--- Records provided Enclosed Below ---

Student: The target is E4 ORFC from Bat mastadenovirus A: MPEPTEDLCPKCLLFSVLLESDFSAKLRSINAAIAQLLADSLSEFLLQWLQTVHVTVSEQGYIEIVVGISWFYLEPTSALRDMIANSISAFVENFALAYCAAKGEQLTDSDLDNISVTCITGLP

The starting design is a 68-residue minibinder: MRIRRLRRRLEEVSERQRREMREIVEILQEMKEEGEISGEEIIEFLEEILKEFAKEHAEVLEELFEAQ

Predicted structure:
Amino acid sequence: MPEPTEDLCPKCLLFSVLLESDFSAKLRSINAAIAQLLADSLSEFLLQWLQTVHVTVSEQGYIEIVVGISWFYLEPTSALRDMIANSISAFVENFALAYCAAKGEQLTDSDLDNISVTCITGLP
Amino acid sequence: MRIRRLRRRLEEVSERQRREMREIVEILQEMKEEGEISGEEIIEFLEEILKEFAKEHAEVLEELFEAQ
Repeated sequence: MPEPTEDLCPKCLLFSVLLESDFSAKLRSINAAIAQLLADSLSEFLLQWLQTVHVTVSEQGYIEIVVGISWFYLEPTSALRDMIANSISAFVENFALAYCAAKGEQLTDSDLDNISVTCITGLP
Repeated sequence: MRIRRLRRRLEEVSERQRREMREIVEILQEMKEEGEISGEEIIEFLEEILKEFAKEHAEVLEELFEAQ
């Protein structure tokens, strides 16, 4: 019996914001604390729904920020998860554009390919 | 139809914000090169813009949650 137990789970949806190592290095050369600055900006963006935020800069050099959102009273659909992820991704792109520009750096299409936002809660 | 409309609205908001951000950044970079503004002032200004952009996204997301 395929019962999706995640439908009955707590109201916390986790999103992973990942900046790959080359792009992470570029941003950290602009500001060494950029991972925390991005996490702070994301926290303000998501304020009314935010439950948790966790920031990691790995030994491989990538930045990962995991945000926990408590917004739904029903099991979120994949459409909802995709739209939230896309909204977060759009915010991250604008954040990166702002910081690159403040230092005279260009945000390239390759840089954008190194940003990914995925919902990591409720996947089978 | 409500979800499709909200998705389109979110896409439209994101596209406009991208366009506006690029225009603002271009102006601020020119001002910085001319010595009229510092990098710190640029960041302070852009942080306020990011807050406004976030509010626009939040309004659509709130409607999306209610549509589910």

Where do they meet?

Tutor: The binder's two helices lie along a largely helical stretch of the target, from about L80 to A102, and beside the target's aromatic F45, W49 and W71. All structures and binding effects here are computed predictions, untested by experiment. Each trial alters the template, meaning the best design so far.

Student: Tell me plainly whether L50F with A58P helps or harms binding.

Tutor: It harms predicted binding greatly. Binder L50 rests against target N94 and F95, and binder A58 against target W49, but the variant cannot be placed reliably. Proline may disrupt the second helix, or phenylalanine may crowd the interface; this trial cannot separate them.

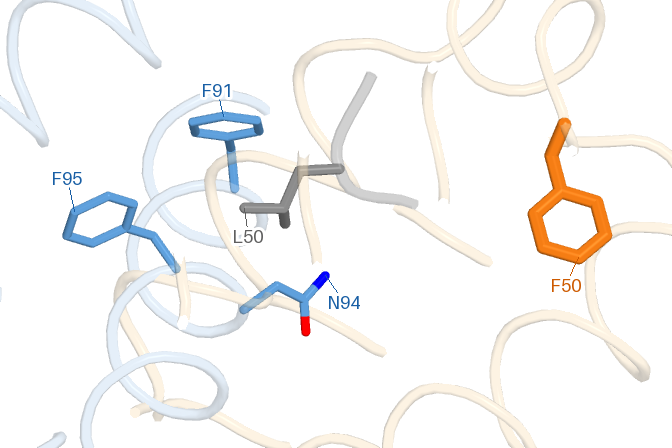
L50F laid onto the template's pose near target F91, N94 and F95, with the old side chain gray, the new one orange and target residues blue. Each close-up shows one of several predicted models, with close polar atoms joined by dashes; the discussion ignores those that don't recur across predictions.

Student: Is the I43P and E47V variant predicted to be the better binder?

--- End of Enclosed Records provided ---
--- Records provided Enclosed Below ---

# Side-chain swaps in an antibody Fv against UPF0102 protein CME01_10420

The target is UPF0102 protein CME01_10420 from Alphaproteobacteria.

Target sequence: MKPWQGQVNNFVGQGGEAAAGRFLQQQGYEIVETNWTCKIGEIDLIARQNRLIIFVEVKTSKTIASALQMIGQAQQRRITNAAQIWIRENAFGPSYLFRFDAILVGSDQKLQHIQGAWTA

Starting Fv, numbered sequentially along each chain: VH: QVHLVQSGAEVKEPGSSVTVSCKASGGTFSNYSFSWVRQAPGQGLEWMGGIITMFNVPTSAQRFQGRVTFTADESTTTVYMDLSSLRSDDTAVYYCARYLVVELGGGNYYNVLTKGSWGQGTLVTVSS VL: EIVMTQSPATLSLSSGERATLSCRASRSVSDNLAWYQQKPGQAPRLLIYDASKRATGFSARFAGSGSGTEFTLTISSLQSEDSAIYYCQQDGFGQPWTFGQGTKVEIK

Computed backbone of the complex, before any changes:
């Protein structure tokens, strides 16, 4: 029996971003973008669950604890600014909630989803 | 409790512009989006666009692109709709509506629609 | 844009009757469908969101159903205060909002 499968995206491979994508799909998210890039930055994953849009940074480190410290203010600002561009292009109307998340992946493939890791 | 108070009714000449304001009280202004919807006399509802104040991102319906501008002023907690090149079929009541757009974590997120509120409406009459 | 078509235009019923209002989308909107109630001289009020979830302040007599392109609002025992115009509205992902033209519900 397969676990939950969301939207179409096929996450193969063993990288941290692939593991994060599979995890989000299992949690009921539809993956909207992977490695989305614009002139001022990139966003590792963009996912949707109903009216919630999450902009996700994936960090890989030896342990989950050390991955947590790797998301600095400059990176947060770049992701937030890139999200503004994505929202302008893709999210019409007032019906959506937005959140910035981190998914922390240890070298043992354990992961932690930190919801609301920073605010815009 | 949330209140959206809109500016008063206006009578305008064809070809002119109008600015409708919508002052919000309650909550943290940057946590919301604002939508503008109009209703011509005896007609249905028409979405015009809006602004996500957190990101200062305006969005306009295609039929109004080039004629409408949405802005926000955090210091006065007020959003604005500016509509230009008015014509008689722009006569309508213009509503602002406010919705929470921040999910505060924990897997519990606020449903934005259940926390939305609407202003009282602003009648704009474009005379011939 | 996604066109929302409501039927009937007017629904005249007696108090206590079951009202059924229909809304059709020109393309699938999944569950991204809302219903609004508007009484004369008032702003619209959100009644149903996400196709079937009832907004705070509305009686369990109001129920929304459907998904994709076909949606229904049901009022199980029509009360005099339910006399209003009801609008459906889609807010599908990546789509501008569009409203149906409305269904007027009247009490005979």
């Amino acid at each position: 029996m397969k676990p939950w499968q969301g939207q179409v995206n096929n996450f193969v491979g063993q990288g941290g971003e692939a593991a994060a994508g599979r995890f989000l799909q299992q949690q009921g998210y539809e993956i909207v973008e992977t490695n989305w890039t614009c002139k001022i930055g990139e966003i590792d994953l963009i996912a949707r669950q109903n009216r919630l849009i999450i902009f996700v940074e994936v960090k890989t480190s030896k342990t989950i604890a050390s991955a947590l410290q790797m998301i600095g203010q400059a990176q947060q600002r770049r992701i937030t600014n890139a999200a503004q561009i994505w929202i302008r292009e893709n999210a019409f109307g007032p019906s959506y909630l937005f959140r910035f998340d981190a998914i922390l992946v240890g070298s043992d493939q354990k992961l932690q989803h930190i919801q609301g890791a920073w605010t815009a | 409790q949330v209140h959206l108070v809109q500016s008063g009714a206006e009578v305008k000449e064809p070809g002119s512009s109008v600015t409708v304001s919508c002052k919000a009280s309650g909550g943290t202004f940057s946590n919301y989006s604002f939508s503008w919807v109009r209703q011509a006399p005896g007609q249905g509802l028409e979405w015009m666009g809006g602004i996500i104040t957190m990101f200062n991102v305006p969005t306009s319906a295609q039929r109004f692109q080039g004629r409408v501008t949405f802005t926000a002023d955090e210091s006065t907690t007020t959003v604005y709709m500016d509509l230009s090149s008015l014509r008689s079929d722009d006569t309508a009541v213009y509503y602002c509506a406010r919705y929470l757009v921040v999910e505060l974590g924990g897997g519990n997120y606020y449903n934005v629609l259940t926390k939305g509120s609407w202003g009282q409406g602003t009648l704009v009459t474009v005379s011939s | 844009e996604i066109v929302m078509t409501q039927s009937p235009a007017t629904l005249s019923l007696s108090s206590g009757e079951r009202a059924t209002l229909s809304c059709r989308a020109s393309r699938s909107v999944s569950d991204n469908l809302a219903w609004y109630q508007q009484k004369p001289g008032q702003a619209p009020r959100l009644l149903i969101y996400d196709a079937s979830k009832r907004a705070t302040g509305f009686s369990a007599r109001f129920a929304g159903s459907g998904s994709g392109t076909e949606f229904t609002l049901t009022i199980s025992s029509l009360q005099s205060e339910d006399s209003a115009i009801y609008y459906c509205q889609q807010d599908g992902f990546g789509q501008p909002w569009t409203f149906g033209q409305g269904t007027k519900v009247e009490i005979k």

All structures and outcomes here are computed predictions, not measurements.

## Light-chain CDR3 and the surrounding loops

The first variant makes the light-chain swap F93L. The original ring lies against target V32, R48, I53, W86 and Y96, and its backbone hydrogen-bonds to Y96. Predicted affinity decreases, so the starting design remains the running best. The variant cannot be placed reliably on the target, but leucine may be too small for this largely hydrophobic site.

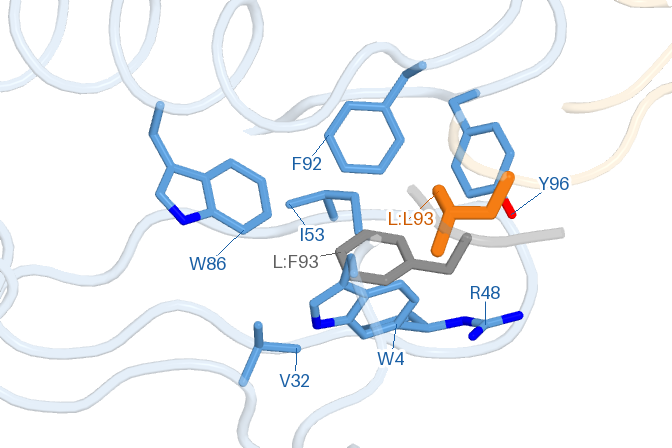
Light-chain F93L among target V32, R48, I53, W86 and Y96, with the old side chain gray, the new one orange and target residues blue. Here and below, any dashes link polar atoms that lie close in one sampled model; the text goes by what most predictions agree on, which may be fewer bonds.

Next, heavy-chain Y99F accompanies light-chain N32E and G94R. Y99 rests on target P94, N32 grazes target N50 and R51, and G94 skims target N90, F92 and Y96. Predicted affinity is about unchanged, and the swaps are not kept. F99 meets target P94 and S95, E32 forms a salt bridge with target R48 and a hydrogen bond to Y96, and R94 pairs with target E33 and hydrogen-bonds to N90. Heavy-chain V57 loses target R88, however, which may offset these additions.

--- End of Enclosed Records provided ---
--- Records provided Enclosed Below ---

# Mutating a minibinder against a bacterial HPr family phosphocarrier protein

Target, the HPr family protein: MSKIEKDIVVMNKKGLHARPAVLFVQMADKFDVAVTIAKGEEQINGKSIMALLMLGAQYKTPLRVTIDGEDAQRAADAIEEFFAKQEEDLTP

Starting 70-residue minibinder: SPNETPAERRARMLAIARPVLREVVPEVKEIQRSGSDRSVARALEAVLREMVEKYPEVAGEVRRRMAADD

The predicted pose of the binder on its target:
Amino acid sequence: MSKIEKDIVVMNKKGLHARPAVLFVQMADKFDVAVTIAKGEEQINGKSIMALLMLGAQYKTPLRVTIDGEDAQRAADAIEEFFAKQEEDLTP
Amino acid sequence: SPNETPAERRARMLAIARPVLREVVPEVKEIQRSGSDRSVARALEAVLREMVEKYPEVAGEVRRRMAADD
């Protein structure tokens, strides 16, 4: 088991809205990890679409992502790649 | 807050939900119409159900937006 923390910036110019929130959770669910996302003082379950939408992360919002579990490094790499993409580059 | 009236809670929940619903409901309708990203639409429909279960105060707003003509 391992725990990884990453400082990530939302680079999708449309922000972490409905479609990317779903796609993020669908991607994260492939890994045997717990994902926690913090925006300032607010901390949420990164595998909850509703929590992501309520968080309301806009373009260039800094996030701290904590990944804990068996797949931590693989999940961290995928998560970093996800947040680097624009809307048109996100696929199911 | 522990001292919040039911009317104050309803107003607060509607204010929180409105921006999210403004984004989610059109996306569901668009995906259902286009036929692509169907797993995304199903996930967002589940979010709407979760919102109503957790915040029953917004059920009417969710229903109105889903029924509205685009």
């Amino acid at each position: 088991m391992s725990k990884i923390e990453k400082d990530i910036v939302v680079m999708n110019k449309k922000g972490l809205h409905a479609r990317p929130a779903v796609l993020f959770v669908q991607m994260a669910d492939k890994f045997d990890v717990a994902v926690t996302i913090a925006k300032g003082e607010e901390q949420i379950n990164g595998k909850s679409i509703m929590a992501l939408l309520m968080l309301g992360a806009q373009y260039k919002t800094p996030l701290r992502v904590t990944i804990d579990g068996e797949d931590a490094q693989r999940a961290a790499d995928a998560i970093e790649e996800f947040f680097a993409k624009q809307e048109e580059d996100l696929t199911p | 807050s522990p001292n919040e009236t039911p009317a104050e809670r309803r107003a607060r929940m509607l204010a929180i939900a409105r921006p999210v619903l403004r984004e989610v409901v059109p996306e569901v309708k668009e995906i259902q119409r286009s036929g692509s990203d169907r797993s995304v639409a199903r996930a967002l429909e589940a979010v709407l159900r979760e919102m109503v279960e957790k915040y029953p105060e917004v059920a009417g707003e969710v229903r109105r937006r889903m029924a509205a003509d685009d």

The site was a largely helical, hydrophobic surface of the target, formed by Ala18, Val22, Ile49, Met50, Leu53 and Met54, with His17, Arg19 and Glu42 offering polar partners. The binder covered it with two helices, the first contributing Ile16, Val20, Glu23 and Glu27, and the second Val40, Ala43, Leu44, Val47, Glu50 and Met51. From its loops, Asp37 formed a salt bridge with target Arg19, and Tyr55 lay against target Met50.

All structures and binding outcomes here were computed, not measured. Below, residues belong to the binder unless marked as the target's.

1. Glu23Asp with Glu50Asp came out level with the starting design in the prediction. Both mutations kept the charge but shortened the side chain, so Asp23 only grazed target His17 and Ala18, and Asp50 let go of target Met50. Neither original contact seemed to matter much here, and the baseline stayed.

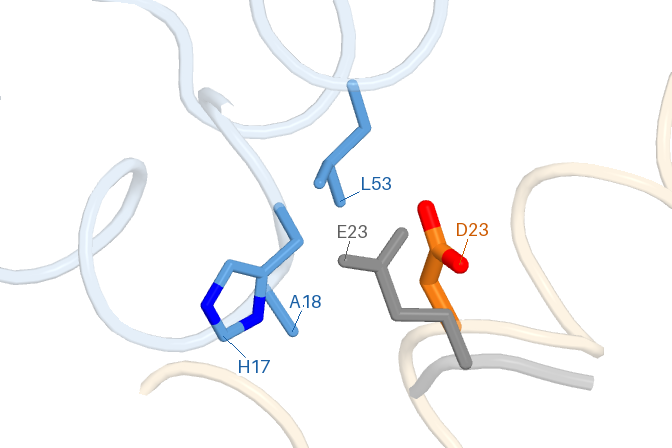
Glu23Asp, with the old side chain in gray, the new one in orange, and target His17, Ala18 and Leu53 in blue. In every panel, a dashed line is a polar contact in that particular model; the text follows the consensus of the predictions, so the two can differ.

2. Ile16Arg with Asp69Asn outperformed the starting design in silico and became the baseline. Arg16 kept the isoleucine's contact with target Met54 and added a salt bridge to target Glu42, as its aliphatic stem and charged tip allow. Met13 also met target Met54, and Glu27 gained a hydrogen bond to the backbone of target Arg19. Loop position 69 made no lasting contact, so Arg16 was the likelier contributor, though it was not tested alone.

--- End of Enclosed Records provided ---

_What the task asks_:
Every line that holds the word "family" should be copied from the records above.

_Output for this task_:
# Mutating a minibinder against a bacterial HPr family phosphocarrier protein
Target, the HPr family protein: MSKIEKDIVVMNKKGLHARPAVLFVQMADKFDVAVTIAKGEEQINGKSIMALLMLGAQYKTPLRVTIDGEDAQRAADAIEEFFAKQEEDLTP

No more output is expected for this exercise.